We have a simple app that saves a User (actually, it is not saved, but we can add this functionality without touching presenter or view) and presents it on the screen. In the future, if we want to change the way user is presented on the screen, such as from two activities to two fragments in one activity, or two custom views, changes will be only in View classes. Of course, if we don’t change functionality or model’s structure. Presenter, who doesn’t know what exactly View is, won’t need any changes.
In our app, Presenter is created every time an activity is created. This approach, or its opposite, if Presenter should persist across activity instances, is a subject of much discussion across the Internet. For me, it depends on the app, its needs, and the developer. Sometimes it’s better is to destroy presenter, sometimes not. If you decide to persist one, a very interesting technique is to use LoaderManager for that.
As mentioned before, MVP should be a part of Uncle Bob’s Clean architecture. Moreover, good developers should use Dagger to inject presenters dependencies to activities. It also helps maintain, test, and reuse code in future. Currently, Kotlin works very well with Dagger (before the official release it wasn’t so easy), and also with other helpful Android libraries.
Wrap Up
For me, Kotlin is a great language. It’s modern, clear, and expressive while still being developed by great people. And we can use any new release on any Android device and version. Whatever makes me angry at Java, Kotlin improves.

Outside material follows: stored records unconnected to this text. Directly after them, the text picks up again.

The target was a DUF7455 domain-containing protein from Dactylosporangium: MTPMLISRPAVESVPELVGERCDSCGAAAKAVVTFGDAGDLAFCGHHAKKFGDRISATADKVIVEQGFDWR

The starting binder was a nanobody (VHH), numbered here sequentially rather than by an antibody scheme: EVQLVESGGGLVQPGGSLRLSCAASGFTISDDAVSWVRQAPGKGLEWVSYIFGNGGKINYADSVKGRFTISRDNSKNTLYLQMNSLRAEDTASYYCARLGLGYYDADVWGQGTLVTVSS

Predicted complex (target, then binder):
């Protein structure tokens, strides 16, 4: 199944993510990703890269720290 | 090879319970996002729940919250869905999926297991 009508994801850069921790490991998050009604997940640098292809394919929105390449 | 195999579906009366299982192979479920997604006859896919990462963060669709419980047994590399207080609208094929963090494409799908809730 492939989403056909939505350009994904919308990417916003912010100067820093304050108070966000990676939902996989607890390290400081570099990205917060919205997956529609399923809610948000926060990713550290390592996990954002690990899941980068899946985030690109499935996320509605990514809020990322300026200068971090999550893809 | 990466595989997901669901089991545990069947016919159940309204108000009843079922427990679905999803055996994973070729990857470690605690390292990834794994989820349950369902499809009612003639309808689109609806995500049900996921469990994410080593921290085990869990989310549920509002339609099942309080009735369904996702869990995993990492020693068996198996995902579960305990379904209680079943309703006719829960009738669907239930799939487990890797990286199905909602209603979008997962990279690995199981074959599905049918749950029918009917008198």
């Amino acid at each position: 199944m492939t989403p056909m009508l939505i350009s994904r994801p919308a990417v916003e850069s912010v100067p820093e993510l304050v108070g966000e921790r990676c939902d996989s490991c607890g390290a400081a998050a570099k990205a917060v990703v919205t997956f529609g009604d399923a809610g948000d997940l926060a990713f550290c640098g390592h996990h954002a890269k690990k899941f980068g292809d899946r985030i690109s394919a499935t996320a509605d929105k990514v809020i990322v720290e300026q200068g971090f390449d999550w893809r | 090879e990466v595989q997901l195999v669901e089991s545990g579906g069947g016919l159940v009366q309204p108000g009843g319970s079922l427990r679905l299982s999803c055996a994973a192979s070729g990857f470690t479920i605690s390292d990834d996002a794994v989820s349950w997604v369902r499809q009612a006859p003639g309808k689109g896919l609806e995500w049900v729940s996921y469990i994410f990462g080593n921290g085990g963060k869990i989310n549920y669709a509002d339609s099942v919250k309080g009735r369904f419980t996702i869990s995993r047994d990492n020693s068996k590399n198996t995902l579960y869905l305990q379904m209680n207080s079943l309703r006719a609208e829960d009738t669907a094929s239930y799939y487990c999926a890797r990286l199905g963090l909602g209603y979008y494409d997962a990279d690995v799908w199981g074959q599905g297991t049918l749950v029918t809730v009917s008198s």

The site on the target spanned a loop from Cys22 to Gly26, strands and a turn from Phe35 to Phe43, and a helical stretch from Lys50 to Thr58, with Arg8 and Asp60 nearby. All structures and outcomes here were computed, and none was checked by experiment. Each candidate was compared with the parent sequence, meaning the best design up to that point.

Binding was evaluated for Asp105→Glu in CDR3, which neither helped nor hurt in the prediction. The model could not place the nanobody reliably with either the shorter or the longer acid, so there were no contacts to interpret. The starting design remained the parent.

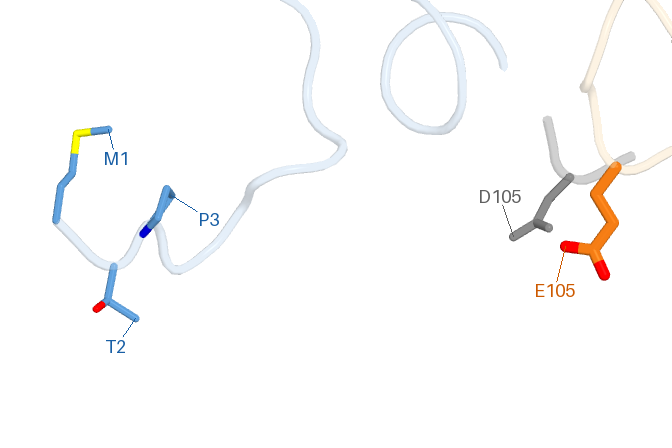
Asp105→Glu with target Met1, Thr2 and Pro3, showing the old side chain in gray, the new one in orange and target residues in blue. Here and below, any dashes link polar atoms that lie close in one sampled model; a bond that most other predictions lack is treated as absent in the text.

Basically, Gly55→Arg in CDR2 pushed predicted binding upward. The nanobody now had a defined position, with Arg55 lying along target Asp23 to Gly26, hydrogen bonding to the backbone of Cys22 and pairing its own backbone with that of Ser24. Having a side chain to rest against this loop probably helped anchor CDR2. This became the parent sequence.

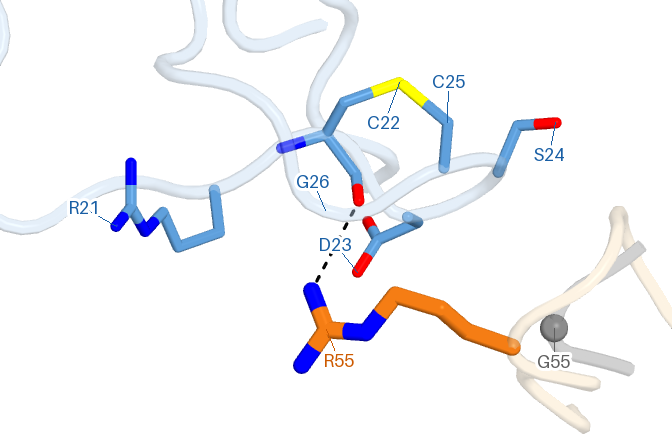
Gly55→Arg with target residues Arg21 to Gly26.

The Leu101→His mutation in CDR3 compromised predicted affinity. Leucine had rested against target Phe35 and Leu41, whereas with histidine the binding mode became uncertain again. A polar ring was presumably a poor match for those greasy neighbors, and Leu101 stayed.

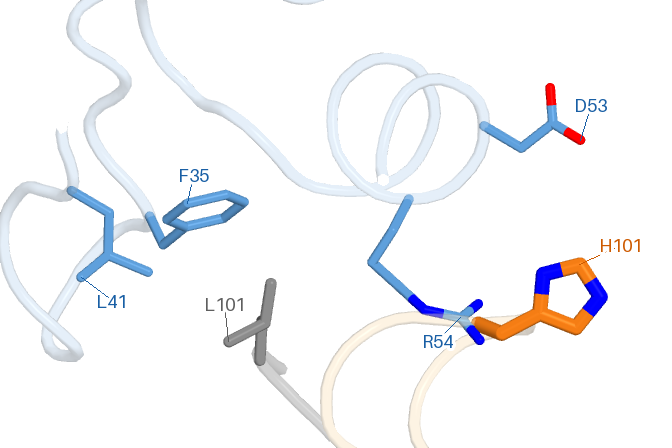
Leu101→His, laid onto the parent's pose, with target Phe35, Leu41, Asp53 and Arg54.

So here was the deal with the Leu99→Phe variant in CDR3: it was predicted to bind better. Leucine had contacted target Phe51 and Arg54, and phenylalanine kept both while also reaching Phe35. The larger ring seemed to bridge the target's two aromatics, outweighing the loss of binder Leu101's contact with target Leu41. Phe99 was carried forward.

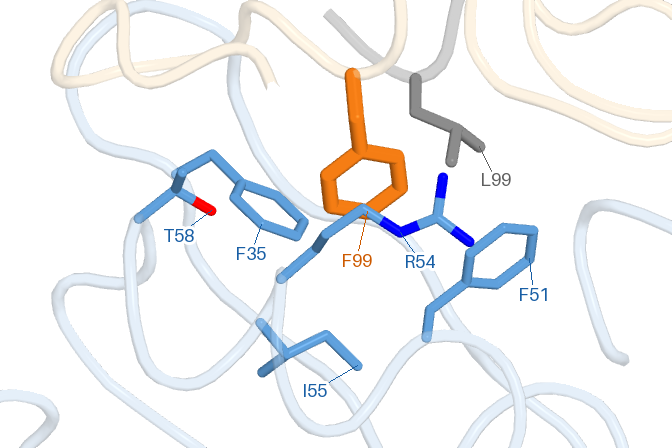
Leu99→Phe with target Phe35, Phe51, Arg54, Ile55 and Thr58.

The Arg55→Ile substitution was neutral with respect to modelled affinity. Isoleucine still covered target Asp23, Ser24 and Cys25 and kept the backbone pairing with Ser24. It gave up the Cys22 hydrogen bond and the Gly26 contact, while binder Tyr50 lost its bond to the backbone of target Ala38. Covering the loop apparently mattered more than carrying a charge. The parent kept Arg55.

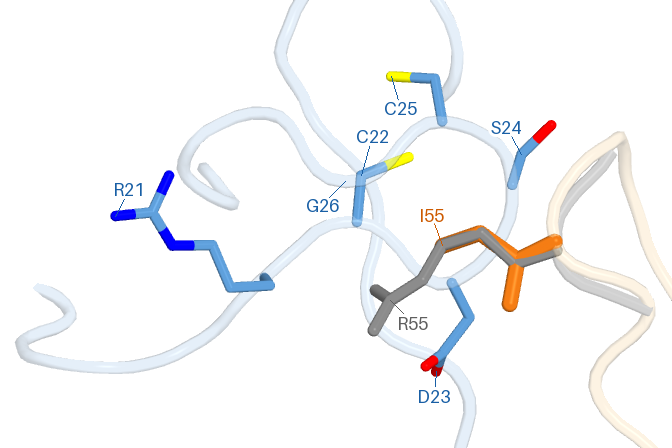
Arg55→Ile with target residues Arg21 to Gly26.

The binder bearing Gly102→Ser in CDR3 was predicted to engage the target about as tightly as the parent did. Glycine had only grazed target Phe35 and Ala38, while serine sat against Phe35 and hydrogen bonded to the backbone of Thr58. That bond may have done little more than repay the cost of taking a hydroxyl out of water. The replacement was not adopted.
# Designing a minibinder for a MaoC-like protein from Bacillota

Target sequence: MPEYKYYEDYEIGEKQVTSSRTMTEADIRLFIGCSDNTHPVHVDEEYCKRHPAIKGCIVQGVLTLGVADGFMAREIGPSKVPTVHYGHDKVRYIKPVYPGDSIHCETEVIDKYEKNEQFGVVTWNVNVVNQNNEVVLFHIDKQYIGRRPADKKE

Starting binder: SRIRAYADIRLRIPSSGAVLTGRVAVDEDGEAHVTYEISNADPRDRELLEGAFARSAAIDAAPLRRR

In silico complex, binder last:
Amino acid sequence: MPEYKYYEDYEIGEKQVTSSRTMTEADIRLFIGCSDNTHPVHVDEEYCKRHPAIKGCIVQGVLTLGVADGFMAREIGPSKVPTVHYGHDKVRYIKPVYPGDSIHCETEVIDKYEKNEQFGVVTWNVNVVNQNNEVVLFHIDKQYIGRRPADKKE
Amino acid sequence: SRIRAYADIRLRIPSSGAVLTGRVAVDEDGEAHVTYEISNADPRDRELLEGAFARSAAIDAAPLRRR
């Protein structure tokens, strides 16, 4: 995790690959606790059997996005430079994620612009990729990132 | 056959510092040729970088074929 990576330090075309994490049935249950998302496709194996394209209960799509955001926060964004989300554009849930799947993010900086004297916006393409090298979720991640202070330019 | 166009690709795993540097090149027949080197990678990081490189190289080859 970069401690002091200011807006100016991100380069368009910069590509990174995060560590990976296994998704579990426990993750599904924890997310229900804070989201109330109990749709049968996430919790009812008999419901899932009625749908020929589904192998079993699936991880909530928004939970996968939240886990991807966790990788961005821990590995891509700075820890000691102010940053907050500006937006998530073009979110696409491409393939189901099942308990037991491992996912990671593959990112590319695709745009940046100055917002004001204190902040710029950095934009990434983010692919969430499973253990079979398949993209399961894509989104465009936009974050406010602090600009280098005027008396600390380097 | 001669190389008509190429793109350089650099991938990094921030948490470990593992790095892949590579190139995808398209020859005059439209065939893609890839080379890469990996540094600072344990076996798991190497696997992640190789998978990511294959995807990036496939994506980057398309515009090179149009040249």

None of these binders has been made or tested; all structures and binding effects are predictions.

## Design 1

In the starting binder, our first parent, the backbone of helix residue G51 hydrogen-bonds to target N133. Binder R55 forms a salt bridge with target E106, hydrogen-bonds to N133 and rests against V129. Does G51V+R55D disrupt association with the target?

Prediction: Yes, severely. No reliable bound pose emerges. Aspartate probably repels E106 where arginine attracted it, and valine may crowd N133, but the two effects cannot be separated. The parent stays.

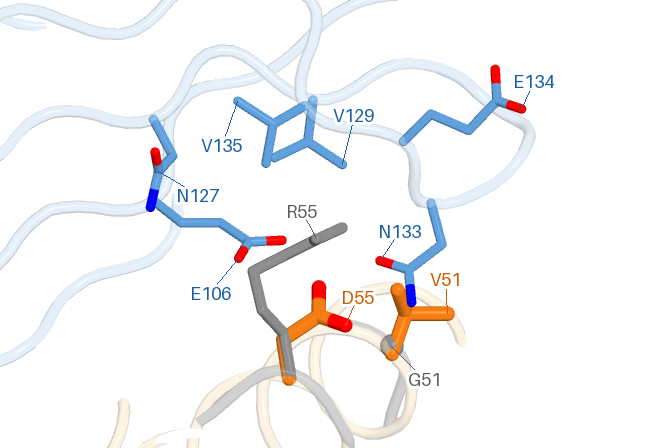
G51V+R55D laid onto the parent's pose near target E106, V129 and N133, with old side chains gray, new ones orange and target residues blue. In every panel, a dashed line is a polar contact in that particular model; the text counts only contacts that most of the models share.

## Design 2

Of course, as I said nothing is ideal. Kotlin also have some disadvantages. The newest gradle plugin versions (mainly from alpha or beta) don’t work well with this language. Many people complain that build time is a bit longer than pure Java, and apks have some additional MB’s. But Android Studio and Gradle are still improving, and phones have more and more space for apps. That’s why I believe Kotlin can be a very nice language for every Android developer. Just give it a try, and share in the comments section below what you think.